# Exercise:
Check which lines in the records hold "pose" and report how many there are, with no other text.

▬▬▬

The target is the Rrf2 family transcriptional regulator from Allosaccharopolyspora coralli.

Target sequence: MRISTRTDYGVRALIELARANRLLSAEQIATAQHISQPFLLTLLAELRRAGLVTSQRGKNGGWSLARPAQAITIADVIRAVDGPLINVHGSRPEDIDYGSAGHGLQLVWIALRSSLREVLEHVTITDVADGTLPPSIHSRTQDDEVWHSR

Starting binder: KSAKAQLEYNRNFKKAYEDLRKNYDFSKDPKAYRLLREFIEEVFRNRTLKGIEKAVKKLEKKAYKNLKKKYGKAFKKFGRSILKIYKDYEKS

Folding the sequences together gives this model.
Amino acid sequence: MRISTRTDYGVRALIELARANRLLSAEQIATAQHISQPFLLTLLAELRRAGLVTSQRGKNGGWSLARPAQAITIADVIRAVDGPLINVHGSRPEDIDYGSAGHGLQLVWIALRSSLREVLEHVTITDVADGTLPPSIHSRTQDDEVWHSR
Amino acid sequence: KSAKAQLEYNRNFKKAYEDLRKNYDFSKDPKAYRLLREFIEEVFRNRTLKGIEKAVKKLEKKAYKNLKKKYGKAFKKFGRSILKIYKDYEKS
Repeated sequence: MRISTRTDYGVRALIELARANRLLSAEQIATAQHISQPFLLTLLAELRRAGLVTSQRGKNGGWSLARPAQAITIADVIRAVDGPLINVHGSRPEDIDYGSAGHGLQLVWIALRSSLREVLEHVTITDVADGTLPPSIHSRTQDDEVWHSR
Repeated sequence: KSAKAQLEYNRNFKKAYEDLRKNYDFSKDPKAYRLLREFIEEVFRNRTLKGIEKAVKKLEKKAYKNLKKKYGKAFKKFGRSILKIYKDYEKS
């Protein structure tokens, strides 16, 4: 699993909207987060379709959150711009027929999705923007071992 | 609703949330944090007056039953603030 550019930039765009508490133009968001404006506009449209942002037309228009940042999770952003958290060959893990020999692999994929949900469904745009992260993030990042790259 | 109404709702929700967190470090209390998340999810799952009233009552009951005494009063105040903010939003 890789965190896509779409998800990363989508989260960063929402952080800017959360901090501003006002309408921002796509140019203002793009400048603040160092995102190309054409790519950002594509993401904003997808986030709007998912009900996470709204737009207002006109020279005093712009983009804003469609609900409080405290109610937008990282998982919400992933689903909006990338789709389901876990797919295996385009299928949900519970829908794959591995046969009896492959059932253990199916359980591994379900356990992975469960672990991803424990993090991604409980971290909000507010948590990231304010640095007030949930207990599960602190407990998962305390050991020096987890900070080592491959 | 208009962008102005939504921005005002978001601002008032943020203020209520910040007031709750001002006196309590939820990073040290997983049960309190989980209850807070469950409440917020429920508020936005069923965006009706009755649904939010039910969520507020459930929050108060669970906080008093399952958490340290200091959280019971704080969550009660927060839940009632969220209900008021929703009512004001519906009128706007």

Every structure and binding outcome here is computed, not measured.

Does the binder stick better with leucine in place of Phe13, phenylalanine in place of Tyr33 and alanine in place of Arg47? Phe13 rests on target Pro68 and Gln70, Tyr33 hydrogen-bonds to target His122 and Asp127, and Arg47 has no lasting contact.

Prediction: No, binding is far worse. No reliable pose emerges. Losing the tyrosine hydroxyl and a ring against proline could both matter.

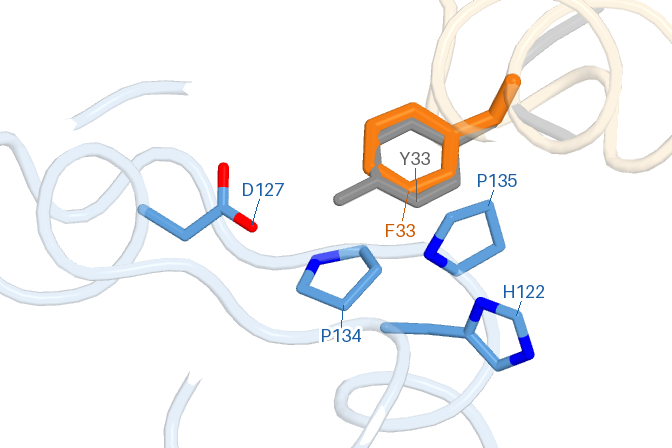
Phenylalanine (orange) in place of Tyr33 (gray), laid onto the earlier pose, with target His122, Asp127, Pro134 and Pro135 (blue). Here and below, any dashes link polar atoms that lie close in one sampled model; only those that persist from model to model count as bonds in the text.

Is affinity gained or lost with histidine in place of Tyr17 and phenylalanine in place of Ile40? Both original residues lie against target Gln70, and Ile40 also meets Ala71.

▬▬▬

# Written response:
2